Interestingly, the career decisions he has made have been prompted by me, I'll encourage him to make much more risky career decisions such as moving into a new sector he knows nothing about or moving from a blue chip company to a more specialist more niche boutique or taking a promotion which will take him out of his comfort zone. Having always kept our mortgage relatively small, until recently, it means that we've been able to do these things knowing that if it goes pear shaped i can always up my hours to cover the costs.

OhTheRoses · 16/10/2016 13:41

Re DH, yes to all those things with the caveat that risks are very calculated. But he never set out to be rich, just the best!

milltoll · 16/10/2016 13:41

DH would answer yes to the first three of Chocolate's questions - he has a niche skill in high demand, and he's very lucky that it happens to pay well. I wouldn't say he has taken great risks or seeks out changes though - he has been employed with the same company for over a decade and we've sometimes discussed him going self-employed (which would definitely increase his income) but he likes the perks with his job and the reliability of it. He doesn't work massively long hours (typically 50), is always home for dinner and doesn't miss out on family or a social life. We aren't nearly as 'minted' as some PP and he probably doesn't have the drive to achieve that - he likes a decent night's sleep and being able to relax all weekend. But just having the niche skills has been enough to bring in a decent six figure salary and we'd rather have the work/life balance than push for even more.

cattypussclaw · 16/10/2016 13:48

Husband's in investment banking IT in the City.
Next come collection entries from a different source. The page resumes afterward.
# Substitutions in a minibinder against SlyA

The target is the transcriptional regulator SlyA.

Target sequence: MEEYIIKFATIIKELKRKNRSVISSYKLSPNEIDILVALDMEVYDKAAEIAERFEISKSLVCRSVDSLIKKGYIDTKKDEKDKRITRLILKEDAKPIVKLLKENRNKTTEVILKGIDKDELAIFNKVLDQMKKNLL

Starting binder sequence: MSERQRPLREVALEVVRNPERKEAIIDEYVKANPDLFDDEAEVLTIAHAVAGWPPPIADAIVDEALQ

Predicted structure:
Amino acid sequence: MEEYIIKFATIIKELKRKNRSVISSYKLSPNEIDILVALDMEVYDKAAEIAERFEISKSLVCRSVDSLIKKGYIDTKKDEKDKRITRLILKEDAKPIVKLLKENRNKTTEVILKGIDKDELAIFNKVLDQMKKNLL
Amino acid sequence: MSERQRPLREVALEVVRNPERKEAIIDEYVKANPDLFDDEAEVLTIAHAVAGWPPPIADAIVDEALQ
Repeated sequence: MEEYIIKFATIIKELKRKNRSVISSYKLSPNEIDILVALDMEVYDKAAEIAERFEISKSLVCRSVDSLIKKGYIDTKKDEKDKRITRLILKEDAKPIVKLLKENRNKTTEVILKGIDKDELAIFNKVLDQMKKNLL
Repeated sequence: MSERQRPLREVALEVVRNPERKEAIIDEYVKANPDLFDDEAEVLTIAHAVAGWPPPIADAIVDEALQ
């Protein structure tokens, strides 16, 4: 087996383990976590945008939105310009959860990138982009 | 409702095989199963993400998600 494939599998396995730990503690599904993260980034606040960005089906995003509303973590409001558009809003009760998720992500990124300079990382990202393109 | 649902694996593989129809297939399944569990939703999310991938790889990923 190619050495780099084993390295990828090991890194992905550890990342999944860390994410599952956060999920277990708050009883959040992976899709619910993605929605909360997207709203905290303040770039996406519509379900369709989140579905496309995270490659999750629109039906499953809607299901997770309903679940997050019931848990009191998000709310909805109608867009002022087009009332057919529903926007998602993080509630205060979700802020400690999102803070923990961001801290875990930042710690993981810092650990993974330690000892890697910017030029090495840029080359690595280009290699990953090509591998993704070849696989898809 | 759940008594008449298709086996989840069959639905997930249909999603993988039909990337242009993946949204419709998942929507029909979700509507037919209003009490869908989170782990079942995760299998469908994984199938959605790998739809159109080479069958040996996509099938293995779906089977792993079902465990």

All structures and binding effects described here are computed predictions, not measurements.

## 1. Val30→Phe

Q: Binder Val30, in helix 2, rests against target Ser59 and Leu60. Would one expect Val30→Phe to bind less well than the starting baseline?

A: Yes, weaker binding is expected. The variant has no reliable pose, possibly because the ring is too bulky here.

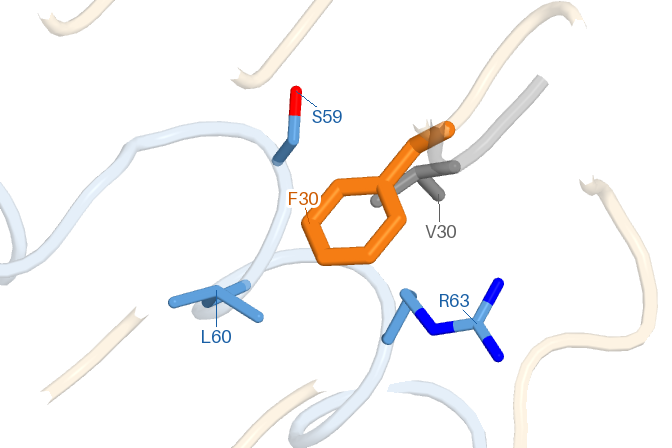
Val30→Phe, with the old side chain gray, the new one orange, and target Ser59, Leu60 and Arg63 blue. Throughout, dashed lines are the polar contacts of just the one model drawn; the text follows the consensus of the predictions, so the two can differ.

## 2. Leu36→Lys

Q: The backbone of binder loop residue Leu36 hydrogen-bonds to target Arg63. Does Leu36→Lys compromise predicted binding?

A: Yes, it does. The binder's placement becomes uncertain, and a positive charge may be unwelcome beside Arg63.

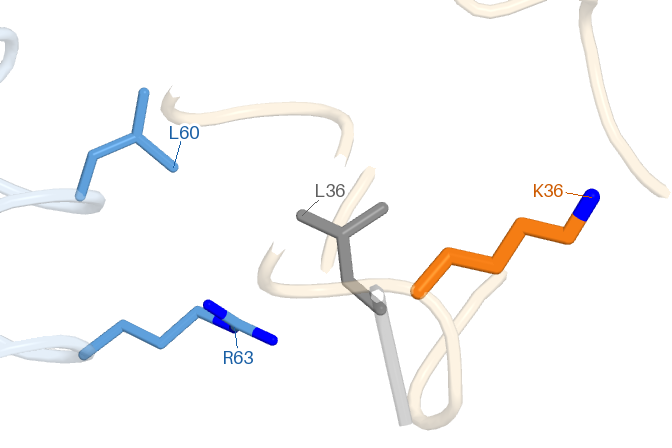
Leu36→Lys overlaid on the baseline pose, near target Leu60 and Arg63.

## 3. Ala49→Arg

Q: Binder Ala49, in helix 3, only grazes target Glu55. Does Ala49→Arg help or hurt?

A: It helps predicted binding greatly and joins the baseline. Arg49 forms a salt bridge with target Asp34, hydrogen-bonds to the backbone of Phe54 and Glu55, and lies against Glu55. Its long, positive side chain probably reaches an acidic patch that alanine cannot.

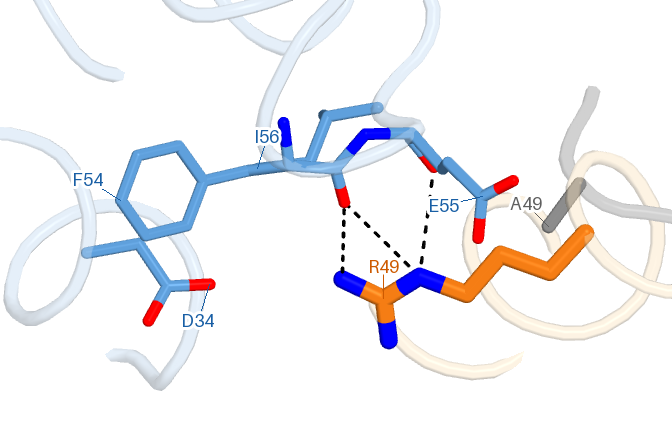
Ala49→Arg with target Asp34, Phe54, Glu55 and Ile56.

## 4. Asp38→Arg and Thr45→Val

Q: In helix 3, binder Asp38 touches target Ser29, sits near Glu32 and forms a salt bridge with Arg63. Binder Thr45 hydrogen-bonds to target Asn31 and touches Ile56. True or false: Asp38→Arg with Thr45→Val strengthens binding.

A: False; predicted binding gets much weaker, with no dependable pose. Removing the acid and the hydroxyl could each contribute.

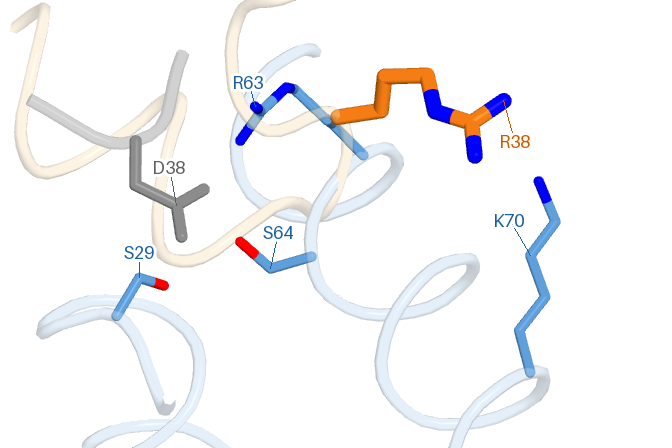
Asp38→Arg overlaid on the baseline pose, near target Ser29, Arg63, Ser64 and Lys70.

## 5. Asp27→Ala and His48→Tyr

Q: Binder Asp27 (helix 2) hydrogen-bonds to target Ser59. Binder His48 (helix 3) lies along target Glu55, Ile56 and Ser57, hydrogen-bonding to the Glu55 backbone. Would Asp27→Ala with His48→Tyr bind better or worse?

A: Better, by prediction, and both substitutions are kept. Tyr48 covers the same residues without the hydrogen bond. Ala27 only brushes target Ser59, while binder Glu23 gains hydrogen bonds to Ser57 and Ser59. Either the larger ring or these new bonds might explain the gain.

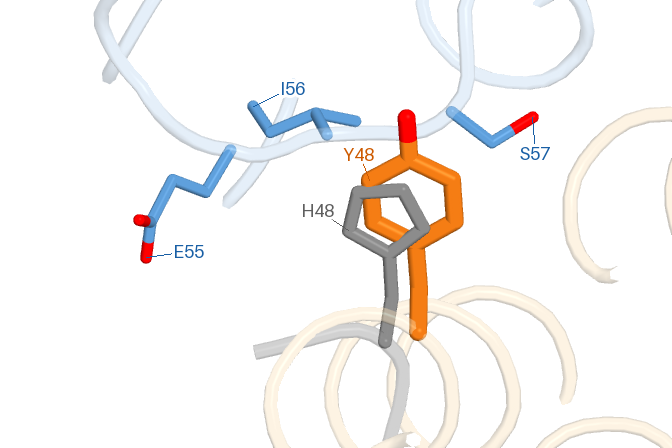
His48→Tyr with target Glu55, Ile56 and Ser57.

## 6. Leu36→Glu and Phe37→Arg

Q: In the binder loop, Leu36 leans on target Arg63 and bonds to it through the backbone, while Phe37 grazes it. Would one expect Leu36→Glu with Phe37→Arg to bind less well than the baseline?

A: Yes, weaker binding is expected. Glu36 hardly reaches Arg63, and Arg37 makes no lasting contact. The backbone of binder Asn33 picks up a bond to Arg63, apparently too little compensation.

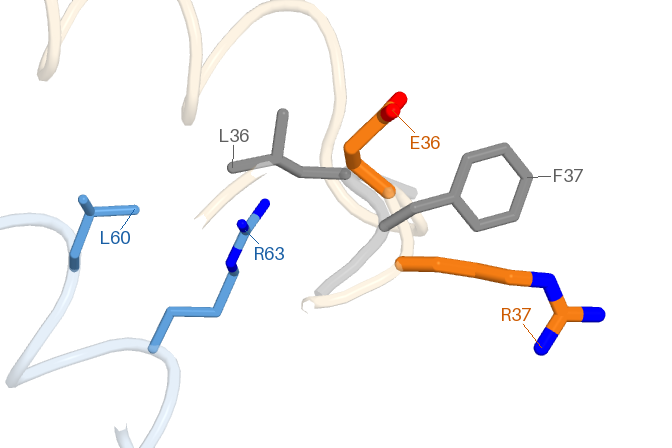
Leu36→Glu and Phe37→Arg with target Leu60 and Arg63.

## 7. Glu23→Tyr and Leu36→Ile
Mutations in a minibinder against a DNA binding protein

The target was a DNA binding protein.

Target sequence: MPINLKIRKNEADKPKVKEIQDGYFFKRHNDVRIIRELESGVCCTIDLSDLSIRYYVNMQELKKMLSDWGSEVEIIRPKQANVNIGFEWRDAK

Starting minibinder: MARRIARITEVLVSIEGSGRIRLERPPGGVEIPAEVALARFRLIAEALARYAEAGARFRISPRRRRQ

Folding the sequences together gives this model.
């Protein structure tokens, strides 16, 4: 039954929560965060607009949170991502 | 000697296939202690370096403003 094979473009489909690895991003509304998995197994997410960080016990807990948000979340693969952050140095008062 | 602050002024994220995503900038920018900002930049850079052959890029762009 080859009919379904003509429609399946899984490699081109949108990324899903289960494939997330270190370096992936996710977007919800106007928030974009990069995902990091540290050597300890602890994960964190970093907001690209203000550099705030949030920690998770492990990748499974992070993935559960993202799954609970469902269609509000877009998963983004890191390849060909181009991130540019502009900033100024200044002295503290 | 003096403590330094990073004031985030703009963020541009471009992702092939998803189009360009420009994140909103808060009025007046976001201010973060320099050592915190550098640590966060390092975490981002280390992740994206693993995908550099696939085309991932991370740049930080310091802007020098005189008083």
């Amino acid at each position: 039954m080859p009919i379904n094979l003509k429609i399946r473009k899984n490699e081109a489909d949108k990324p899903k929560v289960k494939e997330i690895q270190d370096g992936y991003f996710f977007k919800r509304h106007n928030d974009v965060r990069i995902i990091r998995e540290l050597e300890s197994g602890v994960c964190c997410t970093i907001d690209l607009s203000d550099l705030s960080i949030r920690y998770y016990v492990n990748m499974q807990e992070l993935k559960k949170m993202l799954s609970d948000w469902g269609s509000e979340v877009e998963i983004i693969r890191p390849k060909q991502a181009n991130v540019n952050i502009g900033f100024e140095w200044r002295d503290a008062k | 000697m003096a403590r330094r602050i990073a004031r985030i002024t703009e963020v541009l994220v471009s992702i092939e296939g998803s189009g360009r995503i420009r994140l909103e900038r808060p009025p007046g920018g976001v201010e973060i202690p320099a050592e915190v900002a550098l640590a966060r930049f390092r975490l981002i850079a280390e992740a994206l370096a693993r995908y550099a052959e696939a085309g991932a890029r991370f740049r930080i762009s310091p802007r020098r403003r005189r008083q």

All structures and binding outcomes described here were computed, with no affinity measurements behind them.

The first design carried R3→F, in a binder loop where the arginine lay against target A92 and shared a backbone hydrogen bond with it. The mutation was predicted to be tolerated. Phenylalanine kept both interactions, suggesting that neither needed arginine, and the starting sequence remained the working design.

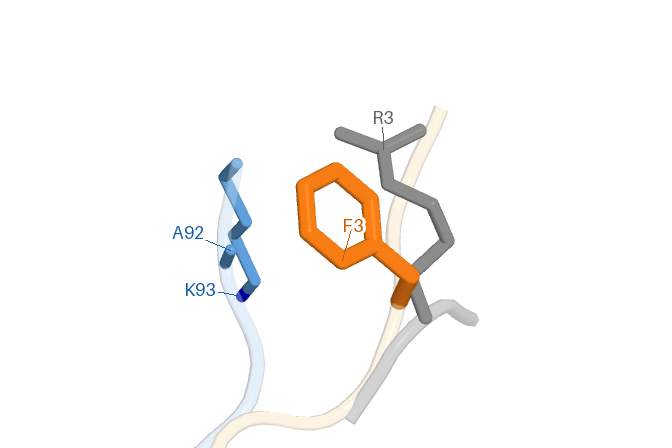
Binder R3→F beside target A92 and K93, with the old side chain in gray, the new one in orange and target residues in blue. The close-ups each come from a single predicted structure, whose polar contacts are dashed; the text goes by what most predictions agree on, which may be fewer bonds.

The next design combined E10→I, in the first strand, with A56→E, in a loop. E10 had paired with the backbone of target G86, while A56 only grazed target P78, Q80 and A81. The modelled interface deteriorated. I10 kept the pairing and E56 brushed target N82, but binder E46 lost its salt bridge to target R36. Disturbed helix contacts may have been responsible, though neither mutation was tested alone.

Calls himself a Business Analyst. Gets paid as a consultant on an hourly rate so pay varies but we average about £15k net a month. Sounds great but, with an ex-wife, two kids in private school (our DD at the local primary!) parents who are financially dependent, and a wife with a penchant for expensive handbags, it honestly doesn't go far!

homebythesea · 16/10/2016 14:04

vghifcqueen I could have written your post exactly re spousal roles. It is a choice with identified end game: creating a 6 figure early retirement income. DH will be able to stop working this way in 5 years.

Clickclickclick · 16/10/2016 14:09

This thread is fascinating. Chocolate your posts sum it up quite well.
Do you think there's a sliding scale of that list of attributes needed to be minted vs the level of minted one can become? For example, what if we (dh and I ) tick all but one or two boxes on your list? Do you think each point has the same weighting?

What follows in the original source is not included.